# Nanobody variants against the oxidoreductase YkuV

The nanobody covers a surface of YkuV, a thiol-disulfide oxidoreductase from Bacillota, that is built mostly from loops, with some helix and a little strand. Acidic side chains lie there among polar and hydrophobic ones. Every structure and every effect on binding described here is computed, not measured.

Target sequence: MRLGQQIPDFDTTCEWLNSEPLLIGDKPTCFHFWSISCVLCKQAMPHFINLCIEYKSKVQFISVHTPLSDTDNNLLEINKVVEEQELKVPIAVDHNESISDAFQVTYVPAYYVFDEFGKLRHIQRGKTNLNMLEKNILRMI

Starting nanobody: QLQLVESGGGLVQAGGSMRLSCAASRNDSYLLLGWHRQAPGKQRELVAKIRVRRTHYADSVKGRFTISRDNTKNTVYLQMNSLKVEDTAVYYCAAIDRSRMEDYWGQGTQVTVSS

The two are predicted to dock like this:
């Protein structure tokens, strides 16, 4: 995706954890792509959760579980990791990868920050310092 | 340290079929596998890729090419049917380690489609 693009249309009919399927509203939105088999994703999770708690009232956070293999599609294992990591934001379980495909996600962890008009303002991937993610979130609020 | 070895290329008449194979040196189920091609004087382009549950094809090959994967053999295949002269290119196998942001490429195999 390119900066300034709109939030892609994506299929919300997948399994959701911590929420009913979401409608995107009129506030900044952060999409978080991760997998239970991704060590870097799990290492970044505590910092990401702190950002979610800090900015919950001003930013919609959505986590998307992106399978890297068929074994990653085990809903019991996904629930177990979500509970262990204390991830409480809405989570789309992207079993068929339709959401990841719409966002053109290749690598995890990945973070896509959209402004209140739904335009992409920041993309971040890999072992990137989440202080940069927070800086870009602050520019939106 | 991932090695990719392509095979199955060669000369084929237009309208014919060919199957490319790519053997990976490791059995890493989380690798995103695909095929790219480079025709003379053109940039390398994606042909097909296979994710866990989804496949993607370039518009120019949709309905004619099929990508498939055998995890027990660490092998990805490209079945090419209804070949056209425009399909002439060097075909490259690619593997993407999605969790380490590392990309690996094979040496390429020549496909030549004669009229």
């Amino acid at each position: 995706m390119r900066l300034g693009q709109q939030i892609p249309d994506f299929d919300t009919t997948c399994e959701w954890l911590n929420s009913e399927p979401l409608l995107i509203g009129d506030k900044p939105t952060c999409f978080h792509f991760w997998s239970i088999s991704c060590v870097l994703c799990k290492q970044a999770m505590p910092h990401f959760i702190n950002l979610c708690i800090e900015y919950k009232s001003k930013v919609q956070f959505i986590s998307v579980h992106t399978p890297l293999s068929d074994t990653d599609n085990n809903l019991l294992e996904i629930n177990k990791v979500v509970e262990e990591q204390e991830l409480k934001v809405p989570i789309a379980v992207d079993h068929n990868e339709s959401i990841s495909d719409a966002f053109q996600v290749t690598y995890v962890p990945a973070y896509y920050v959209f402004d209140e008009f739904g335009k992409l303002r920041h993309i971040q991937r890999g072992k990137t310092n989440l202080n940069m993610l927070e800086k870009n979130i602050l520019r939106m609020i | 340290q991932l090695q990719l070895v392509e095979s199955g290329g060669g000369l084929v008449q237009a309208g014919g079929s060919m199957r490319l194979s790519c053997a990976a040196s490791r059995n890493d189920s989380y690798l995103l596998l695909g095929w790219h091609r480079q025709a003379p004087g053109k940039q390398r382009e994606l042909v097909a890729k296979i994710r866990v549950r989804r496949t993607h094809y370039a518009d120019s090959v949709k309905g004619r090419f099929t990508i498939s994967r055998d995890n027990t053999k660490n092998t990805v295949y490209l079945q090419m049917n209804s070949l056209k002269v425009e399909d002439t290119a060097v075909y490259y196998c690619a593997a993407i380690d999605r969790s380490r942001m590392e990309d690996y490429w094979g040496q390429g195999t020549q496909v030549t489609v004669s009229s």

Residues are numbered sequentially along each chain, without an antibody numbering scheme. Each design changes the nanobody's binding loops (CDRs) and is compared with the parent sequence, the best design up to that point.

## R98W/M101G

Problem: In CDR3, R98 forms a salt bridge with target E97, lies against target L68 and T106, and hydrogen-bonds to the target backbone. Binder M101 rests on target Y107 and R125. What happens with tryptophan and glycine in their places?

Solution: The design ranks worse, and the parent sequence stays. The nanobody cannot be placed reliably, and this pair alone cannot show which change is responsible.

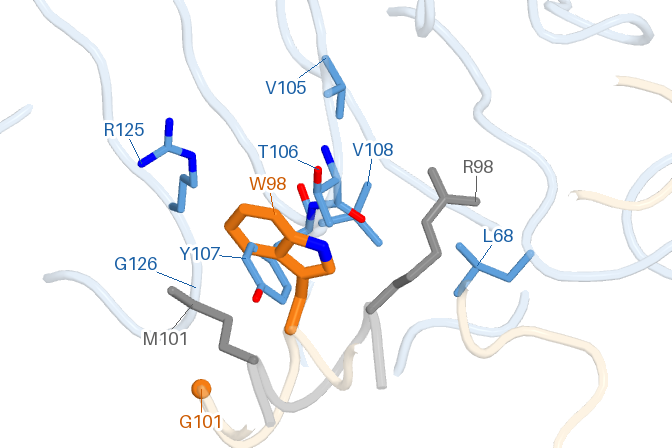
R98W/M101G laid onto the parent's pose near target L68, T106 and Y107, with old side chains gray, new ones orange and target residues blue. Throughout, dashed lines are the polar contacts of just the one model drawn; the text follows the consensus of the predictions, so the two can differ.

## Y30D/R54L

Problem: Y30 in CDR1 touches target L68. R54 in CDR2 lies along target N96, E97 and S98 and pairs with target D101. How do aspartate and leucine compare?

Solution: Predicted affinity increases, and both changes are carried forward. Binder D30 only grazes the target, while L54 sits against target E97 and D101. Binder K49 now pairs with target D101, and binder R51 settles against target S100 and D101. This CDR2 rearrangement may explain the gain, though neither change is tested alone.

---

This exercise calls for the records to be given again exactly, without the images.

# Nanobody variants against the oxidoreductase YkuV

The nanobody covers a surface of YkuV, a thiol-disulfide oxidoreductase from Bacillota, that is built mostly from loops, with some helix and a little strand. Acidic side chains lie there among polar and hydrophobic ones. Every structure and every effect on binding described here is computed, not measured.

Target sequence: MRLGQQIPDFDTTCEWLNSEPLLIGDKPTCFHFWSISCVLCKQAMPHFINLCIEYKSKVQFISVHTPLSDTDNNLLEINKVVEEQELKVPIAVDHNESISDAFQVTYVPAYYVFDEFGKLRHIQRGKTNLNMLEKNILRMI

Starting nanobody: QLQLVESGGGLVQAGGSMRLSCAASRNDSYLLLGWHRQAPGKQRELVAKIRVRRTHYADSVKGRFTISRDNTKNTVYLQMNSLKVEDTAVYYCAAIDRSRMEDYWGQGTQVTVSS

The two are predicted to dock like this:
């Protein structure tokens, strides 16, 4: 995706954890792509959760579980990791990868920050310092 | 340290079929596998890729090419049917380690489609 693009249309009919399927509203939105088999994703999770708690009232956070293999599609294992990591934001379980495909996600962890008009303002991937993610979130609020 | 070895290329008449194979040196189920091609004087382009549950094809090959994967053999295949002269290119196998942001490429195999 390119900066300034709109939030892609994506299929919300997948399994959701911590929420009913979401409608995107009129506030900044952060999409978080991760997998239970991704060590870097799990290492970044505590910092990401702190950002979610800090900015919950001003930013919609959505986590998307992106399978890297068929074994990653085990809903019991996904629930177990979500509970262990204390991830409480809405989570789309992207079993068929339709959401990841719409966002053109290749690598995890990945973070896509959209402004209140739904335009992409920041993309971040890999072992990137989440202080940069927070800086870009602050520019939106 | 991932090695990719392509095979199955060669000369084929237009309208014919060919199957490319790519053997990976490791059995890493989380690798995103695909095929790219480079025709003379053109940039390398994606042909097909296979994710866990989804496949993607370039518009120019949709309905004619099929990508498939055998995890027990660490092998990805490209079945090419209804070949056209425009399909002439060097075909490259690619593997993407999605969790380490590392990309690996094979040496390429020549496909030549004669009229």
């Amino acid at each position: 995706m390119r900066l300034g693009q709109q939030i892609p249309d994506f299929d919300t009919t997948c399994e959701w954890l911590n929420s009913e399927p979401l409608l995107i509203g009129d506030k900044p939105t952060c999409f978080h792509f991760w997998s239970i088999s991704c060590v870097l994703c799990k290492q970044a999770m505590p910092h990401f959760i702190n950002l979610c708690i800090e900015y919950k009232s001003k930013v919609q956070f959505i986590s998307v579980h992106t399978p890297l293999s068929d074994t990653d599609n085990n809903l019991l294992e996904i629930n177990k990791v979500v509970e262990e990591q204390e991830l409480k934001v809405p989570i789309a379980v992207d079993h068929n990868e339709s959401i990841s495909d719409a966002f053109q996600v290749t690598y995890v962890p990945a973070y896509y920050v959209f402004d209140e008009f739904g335009k992409l303002r920041h993309i971040q991937r890999g072992k990137t310092n989440l202080n940069m993610l927070e800086k870009n979130i602050l520019r939106m609020i | 340290q991932l090695q990719l070895v392509e095979s199955g290329g060669g000369l084929v008449q237009a309208g014919g079929s060919m199957r490319l194979s790519c053997a990976a040196s490791r059995n890493d189920s989380y690798l995103l596998l695909g095929w790219h091609r480079q025709a003379p004087g053109k940039q390398r382009e994606l042909v097909a890729k296979i994710r866990v549950r989804r496949t993607h094809y370039a518009d120019s090959v949709k309905g004619r090419f099929t990508i498939s994967r055998d995890n027990t053999k660490n092998t990805v295949y490209l079945q090419m049917n209804s070949l056209k002269v425009e399909d002439t290119a060097v075909y490259y196998c690619a593997a993407i380690d999605r969790s380490r942001m590392e990309d690996y490429w094979g040496q390429g195999t020549q496909v030549t489609v004669s009229s």

Residues are numbered sequentially along each chain, without an antibody numbering scheme. Each design changes the nanobody's binding loops (CDRs) and is compared with the parent sequence, the best design up to that point.

## R98W/M101G

Problem: In CDR3, R98 forms a salt bridge with target E97, lies against target L68 and T106, and hydrogen-bonds to the target backbone. Binder M101 rests on target Y107 and R125. What happens with tryptophan and glycine in their places?

Solution: The design ranks worse, and the parent sequence stays. The nanobody cannot be placed reliably, and this pair alone cannot show which change is responsible.

R98W/M101G laid onto the parent's pose near target L68, T106 and Y107, with old side chains gray, new ones orange and target residues blue. Throughout, dashed lines are the polar contacts of just the one model drawn; the text follows the consensus of the predictions, so the two can differ.

## Y30D/R54L

Problem: Y30 in CDR1 touches target L68. R54 in CDR2 lies along target N96, E97 and S98 and pairs with target D101. How do aspartate and leucine compare?

Solution: Predicted affinity increases, and both changes are carried forward. Binder D30 only grazes the target, while L54 sits against target E97 and D101. Binder K49 now pairs with target D101, and binder R51 settles against target S100 and D101. This CDR2 rearrangement may explain the gain, though neither change is tested alone.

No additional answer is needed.